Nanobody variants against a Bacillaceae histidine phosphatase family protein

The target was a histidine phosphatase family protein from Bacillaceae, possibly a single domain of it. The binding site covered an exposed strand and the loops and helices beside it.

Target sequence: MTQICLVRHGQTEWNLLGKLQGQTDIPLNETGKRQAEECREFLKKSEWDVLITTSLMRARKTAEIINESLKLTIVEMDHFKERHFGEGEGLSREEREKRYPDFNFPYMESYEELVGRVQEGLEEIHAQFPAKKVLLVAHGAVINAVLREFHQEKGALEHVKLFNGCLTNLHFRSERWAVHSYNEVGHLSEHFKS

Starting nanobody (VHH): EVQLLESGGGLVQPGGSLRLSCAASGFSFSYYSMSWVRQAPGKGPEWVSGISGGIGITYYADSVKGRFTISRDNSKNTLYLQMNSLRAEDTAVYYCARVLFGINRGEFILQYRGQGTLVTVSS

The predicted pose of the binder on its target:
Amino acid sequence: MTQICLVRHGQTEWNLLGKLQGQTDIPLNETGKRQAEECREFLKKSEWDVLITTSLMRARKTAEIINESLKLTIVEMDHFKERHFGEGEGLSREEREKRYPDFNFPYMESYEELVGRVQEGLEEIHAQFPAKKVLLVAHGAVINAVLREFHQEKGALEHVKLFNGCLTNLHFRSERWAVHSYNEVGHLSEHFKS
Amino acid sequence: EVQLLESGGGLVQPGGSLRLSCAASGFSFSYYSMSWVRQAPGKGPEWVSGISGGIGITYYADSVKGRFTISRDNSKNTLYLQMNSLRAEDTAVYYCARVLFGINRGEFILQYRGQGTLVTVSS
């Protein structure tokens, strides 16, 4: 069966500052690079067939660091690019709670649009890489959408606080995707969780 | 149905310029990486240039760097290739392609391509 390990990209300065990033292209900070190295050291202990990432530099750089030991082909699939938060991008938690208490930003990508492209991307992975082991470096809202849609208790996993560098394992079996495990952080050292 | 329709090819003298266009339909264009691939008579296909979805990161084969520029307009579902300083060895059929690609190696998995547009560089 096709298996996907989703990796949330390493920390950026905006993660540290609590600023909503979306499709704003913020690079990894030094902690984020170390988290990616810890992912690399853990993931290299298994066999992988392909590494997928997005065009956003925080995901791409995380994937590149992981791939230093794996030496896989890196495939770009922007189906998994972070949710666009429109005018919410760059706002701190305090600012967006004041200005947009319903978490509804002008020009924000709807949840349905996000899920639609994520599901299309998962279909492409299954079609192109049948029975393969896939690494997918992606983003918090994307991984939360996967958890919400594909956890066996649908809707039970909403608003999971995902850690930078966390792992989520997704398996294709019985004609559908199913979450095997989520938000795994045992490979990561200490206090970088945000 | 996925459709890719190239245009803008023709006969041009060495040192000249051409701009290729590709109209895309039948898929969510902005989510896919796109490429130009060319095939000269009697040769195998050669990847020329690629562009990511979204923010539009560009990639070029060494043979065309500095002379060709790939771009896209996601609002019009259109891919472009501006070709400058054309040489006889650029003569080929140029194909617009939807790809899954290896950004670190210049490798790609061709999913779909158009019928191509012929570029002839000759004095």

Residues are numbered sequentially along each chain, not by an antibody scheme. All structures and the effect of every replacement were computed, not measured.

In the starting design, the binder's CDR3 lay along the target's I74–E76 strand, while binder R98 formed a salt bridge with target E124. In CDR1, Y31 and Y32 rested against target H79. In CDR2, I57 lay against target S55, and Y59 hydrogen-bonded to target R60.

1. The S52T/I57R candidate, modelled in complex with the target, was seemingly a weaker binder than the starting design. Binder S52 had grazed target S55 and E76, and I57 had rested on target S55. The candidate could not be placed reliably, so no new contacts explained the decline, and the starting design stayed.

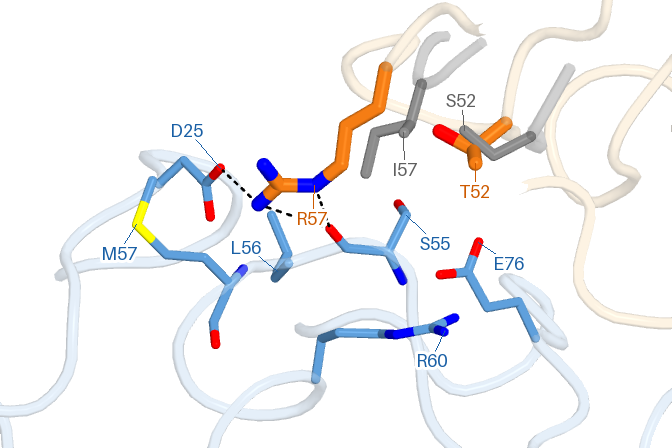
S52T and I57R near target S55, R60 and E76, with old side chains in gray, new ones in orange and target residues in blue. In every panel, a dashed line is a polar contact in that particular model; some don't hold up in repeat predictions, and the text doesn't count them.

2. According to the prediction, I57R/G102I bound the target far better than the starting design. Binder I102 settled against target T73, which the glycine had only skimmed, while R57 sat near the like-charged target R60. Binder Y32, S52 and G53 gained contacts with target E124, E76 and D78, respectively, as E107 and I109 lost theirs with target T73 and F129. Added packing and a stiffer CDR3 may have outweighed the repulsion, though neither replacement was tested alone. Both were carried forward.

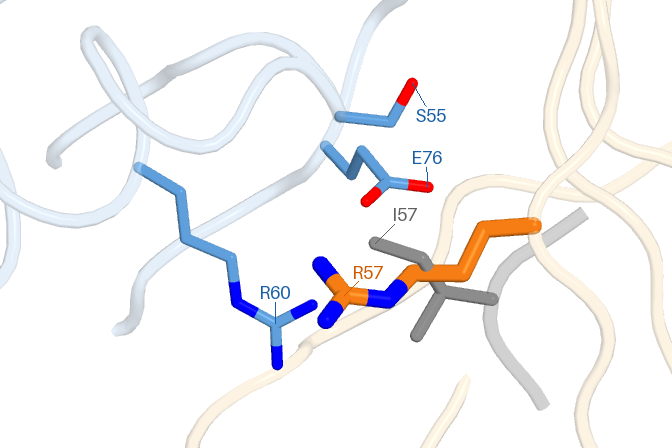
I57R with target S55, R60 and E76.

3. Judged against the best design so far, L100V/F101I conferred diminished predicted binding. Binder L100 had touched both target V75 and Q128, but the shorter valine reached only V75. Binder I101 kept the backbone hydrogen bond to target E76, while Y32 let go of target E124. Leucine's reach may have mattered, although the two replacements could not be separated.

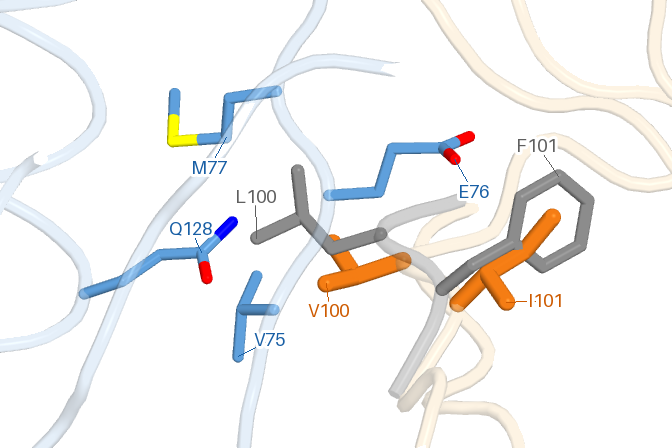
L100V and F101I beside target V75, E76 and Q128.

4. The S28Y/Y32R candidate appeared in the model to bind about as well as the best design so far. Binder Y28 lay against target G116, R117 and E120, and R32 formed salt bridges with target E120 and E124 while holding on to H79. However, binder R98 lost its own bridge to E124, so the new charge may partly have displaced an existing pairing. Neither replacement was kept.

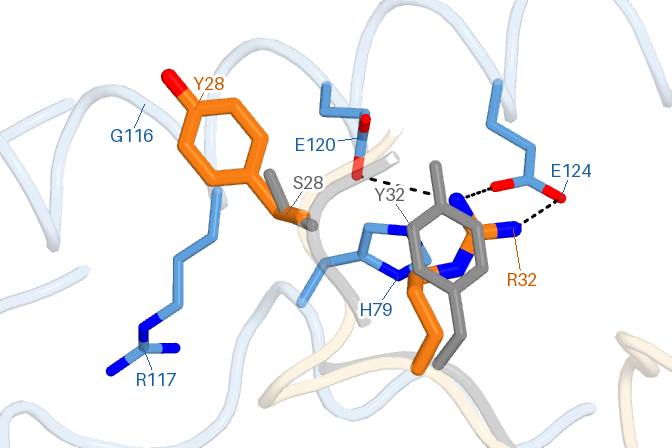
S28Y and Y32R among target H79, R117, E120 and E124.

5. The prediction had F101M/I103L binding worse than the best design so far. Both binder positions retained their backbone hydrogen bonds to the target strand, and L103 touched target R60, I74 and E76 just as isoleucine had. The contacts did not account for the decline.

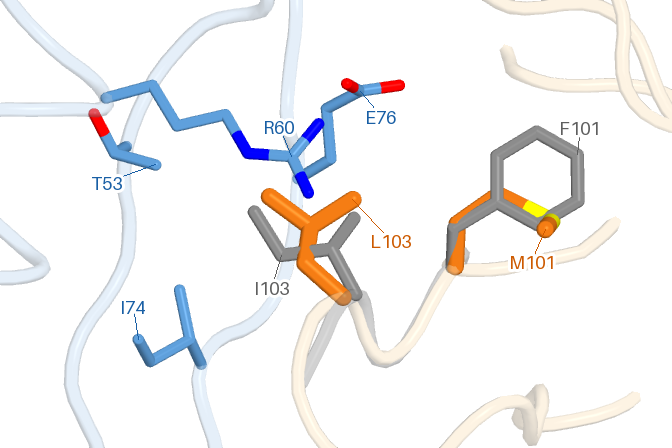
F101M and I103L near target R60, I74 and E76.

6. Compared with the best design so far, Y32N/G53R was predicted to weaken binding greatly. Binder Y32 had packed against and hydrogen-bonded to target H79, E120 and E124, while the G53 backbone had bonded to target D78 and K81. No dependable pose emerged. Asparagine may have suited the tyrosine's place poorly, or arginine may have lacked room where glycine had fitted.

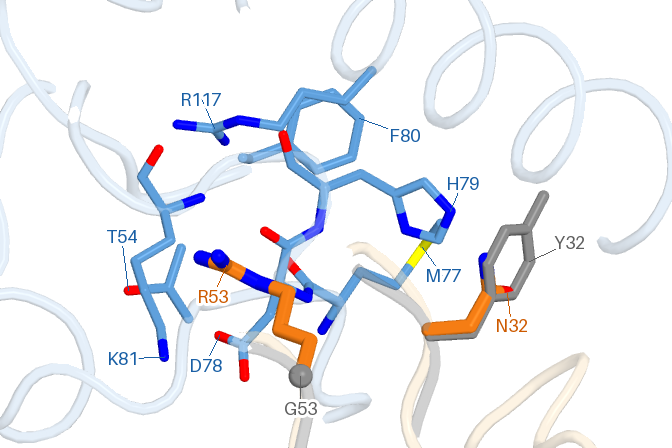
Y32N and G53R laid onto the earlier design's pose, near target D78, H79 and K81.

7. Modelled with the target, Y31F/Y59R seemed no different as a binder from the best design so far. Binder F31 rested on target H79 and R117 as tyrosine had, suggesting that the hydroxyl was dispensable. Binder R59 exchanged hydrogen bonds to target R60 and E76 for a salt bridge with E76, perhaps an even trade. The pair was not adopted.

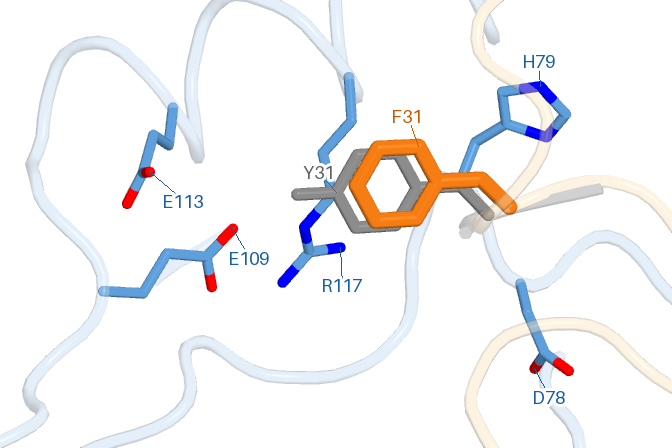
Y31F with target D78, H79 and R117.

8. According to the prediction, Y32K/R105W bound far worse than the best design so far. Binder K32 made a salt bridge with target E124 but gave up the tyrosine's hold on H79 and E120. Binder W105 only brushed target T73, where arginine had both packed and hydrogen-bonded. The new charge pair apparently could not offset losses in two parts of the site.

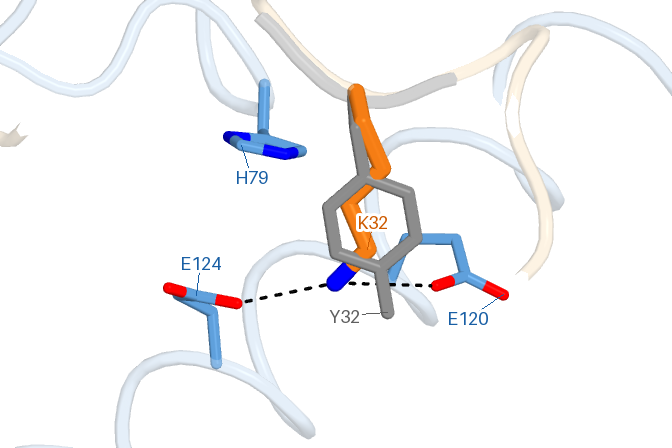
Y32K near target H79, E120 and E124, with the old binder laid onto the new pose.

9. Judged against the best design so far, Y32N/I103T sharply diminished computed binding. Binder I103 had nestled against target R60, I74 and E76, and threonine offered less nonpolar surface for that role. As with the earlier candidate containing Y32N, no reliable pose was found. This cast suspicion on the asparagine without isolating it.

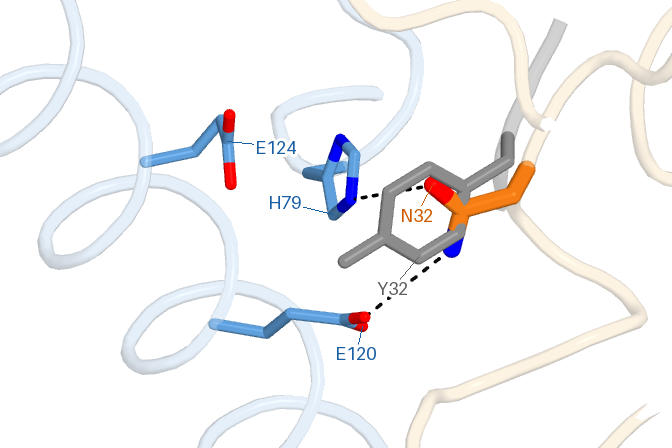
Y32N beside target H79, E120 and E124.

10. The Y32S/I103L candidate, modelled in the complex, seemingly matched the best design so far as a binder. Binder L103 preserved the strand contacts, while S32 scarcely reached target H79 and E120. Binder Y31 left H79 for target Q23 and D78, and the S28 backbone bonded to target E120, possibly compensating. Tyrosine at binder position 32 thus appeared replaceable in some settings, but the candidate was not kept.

§ **Work instructions**
Every line above from the one with "3. Judged against" down to the one with "Y32N and G53R" must be written out exactly, and no picture may appear.

§ **Reply**
3. Judged against the best design so far, L100V/F101I conferred diminished predicted binding. Binder L100 had touched both target V75 and Q128, but the shorter valine reached only V75. Binder I101 kept the backbone hydrogen bond to target E76, while Y32 let go of target E124. Leucine's reach may have mattered, although the two replacements could not be separated.

L100V and F101I beside target V75, E76 and Q128.

4. The S28Y/Y32R candidate appeared in the model to bind about as well as the best design so far. Binder Y28 lay against target G116, R117 and E120, and R32 formed salt bridges with target E120 and E124 while holding on to H79. However, binder R98 lost its own bridge to E124, so the new charge may partly have displaced an existing pairing. Neither replacement was kept.

S28Y and Y32R among target H79, R117, E120 and E124.

5. The prediction had F101M/I103L binding worse than the best design so far. Both binder positions retained their backbone hydrogen bonds to the target strand, and L103 touched target R60, I74 and E76 just as isoleucine had. The contacts did not account for the decline.

F101M and I103L near target R60, I74 and E76.

6. Compared with the best design so far, Y32N/G53R was predicted to weaken binding greatly. Binder Y32 had packed against and hydrogen-bonded to target H79, E120 and E124, while the G53 backbone had bonded to target D78 and K81. No dependable pose emerged. Asparagine may have suited the tyrosine's place poorly, or arginine may have lacked room where glycine had fitted.

Y32N and G53R laid onto the earlier design's pose, near target D78, H79 and K81.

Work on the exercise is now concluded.